Schmultz explained his background working in apparel supply chains, and it turned out he and his counterparts even had products made in the same factory.

“That went well for us because the company was bringing in people who’d worked in the supply chain and could really talk about how you would use these tools to great effect rather than bringing software people who were just trying to sell software and move on to the next sales close,” Schmultz said.

“We’re not going to just bring in typical software people. We’re going to bring in people who have been in your shoes. That makes for more compelling sales.”

2007-09 lesson: Identify what suppliers offer the most value, jettison those that offer the least.

Schmultz became chief executive of FAO Schwartz in 2005 and revived the iconic toy store – and then the subprime loan crisis hit.
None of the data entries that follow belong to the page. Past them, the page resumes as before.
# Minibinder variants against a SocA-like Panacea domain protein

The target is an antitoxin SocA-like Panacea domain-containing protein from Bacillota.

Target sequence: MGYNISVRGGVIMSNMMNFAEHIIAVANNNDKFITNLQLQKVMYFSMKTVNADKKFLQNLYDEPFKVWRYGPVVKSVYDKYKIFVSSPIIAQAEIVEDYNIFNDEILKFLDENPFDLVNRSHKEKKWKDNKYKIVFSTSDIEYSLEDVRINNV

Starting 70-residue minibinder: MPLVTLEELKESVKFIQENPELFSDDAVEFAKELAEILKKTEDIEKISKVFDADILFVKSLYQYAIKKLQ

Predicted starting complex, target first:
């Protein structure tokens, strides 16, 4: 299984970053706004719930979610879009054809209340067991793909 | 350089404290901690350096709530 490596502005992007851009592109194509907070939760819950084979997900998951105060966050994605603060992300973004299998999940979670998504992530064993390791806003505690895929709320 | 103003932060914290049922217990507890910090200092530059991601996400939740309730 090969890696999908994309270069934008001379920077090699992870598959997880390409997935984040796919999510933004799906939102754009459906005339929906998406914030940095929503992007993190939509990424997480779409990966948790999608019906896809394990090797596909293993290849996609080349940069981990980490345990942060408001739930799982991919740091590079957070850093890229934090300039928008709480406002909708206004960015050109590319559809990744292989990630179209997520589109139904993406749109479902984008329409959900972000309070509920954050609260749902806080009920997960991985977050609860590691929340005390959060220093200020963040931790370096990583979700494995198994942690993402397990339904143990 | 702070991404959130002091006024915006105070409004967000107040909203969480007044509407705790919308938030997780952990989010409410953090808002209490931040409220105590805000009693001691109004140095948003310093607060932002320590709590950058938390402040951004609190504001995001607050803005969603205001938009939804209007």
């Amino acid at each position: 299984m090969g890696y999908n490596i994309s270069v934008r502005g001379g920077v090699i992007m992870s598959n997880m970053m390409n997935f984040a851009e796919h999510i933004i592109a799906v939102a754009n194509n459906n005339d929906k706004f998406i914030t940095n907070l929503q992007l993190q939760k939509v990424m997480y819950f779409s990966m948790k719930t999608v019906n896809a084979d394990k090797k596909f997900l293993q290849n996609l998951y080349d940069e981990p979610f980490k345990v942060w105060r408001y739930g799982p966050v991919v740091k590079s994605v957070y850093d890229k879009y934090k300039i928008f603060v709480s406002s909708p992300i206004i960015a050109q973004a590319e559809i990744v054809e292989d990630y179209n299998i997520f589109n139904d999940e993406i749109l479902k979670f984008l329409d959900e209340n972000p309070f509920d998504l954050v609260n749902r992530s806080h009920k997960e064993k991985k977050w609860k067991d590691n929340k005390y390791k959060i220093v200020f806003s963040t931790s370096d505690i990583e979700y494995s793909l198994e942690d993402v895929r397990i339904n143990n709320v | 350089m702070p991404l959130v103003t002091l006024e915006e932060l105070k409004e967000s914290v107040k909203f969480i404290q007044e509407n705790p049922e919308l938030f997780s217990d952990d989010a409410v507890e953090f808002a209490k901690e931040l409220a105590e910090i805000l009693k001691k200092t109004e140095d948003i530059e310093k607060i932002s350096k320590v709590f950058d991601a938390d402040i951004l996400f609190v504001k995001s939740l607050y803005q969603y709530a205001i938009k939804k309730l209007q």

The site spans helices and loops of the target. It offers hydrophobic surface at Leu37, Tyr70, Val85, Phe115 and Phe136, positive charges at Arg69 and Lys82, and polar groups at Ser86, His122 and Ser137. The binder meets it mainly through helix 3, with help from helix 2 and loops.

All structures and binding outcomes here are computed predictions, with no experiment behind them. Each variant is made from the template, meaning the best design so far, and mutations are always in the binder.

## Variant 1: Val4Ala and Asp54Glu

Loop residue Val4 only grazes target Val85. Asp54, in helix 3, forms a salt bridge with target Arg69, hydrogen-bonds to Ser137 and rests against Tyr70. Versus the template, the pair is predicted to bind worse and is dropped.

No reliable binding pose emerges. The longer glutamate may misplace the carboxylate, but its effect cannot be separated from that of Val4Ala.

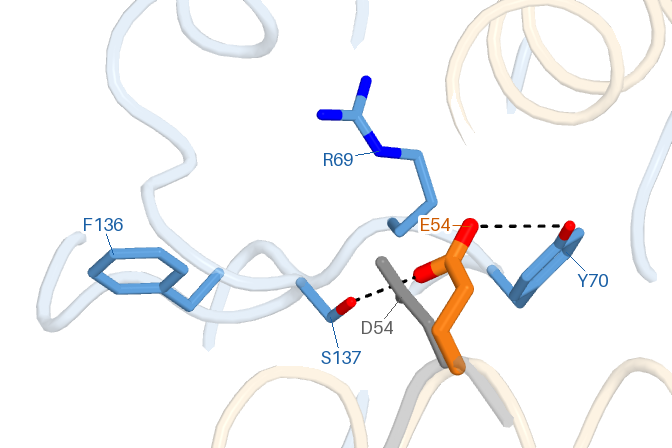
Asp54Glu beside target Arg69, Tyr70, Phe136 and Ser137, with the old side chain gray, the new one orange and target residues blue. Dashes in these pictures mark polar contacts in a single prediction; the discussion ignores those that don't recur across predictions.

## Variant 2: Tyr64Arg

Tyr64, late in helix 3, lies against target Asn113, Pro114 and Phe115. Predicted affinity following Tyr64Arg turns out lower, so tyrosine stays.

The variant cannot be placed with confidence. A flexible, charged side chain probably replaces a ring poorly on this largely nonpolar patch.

“Our sales just fell off a cliff. I was also on the board of REI at that time, and the same thing happened to them,” Schmults recalled. “We suspected that business was going to get tougher but not quite so abruptly and suddenly.”

Schmults had to do what his leaders at Patagonia did two decades earlier, but with a harder product to sell and in a much more difficult downturn.

“You have to get out from under your inventory burden. You have to reduce costs, which sadly involved layoffs,” he recalled.

“You also have to think about how can you improve your processes? How can you look at your supply relationships and figure out who’s adding value? Are you bidding out all of your costly contracts to make sure you’re getting good value there? When business is good, you don’t address a lot of those important, day-in, day-out business aspects.”

Schmults and his team also reassessed the technology the company was using and measured which products were generating the most revenue per square foot in the store.

Ultimately, FAO Schwartz was sold to Toys R Us.